### EXERCISE
In the entries below, find the string "Dashes" and return each line holding it.

BEGIN DATA FOR PROCESSING

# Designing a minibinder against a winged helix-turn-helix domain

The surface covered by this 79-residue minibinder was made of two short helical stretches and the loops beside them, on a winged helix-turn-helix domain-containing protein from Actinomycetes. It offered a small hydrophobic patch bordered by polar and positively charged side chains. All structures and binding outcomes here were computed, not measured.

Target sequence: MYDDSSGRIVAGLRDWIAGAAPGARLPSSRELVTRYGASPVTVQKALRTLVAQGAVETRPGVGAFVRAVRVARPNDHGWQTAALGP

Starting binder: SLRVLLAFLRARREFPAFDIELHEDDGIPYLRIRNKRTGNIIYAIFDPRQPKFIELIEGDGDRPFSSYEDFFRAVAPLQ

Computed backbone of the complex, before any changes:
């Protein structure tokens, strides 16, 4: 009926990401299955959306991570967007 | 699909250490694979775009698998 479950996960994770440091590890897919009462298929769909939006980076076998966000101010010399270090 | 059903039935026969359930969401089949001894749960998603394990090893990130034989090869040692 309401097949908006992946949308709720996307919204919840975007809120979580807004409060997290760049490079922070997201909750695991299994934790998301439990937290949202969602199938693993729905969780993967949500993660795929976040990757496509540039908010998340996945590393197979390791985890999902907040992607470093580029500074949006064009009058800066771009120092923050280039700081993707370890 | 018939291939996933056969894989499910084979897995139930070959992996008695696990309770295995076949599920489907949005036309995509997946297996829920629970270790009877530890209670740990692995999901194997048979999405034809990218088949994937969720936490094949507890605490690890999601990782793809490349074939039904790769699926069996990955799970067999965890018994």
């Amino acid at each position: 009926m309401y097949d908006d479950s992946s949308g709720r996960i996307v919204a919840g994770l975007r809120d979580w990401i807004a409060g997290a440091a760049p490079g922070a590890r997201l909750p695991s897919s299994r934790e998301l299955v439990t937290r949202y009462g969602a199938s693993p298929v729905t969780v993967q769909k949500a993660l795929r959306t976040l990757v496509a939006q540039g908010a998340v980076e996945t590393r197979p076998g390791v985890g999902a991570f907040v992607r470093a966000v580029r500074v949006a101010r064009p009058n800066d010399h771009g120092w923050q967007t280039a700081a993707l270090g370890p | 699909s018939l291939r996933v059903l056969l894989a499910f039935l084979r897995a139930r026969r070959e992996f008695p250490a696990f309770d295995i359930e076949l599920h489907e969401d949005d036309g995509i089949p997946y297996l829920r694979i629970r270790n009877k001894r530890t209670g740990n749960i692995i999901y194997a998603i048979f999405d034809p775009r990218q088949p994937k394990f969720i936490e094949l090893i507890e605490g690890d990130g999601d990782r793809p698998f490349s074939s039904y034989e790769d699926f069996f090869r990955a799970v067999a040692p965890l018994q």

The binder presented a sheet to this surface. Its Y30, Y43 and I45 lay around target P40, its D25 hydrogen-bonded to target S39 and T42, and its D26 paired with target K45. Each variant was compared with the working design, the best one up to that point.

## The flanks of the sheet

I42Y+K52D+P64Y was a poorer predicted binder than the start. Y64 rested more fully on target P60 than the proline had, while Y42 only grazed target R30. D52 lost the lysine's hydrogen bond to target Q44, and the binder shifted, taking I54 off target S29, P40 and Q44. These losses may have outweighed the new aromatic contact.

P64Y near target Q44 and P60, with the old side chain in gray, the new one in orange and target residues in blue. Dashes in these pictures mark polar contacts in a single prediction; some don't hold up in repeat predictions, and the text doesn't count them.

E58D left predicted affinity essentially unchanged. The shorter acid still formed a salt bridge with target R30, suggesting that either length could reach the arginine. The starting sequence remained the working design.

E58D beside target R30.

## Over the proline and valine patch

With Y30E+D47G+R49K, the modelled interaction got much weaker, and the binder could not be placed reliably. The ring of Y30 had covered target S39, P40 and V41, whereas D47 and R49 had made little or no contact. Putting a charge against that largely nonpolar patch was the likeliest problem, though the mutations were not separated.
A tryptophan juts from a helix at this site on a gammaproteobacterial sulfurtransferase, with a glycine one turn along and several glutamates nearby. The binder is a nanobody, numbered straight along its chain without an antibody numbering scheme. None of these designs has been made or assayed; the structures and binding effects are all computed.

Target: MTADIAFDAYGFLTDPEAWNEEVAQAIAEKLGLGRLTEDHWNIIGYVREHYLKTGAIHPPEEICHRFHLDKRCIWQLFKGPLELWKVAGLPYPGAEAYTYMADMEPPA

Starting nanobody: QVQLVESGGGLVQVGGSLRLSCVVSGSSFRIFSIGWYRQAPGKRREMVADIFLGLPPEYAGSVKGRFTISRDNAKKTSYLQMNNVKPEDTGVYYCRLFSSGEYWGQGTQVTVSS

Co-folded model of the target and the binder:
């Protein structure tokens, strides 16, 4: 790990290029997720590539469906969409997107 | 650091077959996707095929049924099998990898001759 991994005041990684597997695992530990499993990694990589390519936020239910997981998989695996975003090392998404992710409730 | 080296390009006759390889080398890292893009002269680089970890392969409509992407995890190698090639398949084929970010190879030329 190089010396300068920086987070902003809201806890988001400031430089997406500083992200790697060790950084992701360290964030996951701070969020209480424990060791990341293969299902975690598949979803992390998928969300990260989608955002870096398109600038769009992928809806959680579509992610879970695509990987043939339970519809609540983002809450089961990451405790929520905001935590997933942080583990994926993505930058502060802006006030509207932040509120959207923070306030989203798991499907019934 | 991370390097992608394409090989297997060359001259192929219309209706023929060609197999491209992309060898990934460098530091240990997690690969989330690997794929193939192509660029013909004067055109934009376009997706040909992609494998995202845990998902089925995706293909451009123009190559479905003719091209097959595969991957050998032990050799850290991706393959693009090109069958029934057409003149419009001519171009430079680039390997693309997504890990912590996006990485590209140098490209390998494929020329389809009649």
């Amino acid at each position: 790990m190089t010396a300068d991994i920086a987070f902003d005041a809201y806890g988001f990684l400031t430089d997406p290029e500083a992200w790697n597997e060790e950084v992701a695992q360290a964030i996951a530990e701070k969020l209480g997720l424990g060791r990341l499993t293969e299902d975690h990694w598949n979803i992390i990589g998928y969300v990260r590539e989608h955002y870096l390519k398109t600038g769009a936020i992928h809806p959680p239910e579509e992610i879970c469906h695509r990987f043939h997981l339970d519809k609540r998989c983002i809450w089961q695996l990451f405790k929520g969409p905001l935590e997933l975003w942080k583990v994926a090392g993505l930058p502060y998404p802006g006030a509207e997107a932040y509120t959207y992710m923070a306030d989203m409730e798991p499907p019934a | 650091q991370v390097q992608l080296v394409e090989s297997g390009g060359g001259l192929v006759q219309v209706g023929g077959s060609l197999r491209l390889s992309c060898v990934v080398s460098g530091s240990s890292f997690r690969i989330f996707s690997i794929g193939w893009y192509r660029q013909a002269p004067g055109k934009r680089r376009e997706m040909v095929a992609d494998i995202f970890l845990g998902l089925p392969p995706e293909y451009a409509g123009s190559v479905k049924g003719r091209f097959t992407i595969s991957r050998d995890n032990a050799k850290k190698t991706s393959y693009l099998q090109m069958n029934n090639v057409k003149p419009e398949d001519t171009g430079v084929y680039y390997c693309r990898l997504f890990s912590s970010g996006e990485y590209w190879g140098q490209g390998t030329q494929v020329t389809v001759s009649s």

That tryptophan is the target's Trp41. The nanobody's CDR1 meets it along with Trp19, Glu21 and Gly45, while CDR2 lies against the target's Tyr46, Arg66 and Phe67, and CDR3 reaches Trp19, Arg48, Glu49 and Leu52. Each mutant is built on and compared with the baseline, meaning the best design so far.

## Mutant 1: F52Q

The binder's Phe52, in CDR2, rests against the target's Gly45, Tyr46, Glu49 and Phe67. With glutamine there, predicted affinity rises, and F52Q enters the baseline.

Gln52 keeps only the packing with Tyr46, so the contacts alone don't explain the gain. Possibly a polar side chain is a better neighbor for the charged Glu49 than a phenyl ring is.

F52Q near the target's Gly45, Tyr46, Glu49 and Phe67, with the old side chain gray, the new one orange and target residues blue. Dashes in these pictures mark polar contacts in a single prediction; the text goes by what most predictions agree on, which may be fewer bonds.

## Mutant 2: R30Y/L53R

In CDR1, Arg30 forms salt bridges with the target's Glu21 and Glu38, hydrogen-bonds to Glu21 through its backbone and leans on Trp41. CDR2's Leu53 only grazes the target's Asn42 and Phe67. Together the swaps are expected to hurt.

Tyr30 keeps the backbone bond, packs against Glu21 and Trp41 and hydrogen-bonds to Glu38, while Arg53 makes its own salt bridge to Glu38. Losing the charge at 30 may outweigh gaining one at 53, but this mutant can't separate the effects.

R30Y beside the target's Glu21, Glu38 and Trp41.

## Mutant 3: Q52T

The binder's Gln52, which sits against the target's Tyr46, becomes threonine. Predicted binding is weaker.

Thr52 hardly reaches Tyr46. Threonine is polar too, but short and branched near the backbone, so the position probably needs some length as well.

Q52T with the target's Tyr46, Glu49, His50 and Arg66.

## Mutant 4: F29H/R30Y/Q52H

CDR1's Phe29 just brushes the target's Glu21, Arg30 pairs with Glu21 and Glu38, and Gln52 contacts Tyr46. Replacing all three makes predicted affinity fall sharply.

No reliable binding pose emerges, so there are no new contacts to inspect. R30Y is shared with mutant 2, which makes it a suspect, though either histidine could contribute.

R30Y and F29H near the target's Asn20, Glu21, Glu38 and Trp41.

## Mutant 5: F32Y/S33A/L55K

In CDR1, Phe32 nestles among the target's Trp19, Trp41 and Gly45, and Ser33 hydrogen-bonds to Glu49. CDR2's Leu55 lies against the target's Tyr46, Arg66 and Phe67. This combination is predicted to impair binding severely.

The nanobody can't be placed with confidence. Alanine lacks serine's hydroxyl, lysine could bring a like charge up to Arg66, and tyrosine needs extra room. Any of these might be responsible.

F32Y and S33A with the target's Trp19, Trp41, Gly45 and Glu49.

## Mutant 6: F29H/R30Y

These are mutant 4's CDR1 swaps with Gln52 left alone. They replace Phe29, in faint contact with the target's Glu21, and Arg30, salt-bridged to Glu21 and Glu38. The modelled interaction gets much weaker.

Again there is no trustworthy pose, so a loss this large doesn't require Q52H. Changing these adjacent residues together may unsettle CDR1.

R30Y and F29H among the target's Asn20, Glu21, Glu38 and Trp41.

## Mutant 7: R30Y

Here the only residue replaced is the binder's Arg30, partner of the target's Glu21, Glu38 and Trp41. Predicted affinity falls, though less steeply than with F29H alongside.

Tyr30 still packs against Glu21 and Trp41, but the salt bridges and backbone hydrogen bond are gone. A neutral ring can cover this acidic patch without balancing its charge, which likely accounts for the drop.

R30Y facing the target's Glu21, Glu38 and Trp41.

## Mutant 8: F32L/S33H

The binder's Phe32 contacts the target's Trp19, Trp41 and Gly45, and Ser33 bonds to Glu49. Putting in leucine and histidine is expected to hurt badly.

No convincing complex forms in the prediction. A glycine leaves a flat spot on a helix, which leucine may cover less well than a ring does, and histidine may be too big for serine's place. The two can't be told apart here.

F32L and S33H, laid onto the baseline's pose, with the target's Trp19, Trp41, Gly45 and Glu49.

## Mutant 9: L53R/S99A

END DATA FOR PROCESSING

### YOUR RESPONSE
P64Y near target Q44 and P60, with the old side chain in gray, the new one in orange and target residues in blue. Dashes in these pictures mark polar contacts in a single prediction; some don't hold up in repeat predictions, and the text doesn't count them.
F52Q near the target's Gly45, Tyr46, Glu49 and Phe67, with the old side chain gray, the new one orange and target residues blue. Dashes in these pictures mark polar contacts in a single prediction; the text goes by what most predictions agree on, which may be fewer bonds.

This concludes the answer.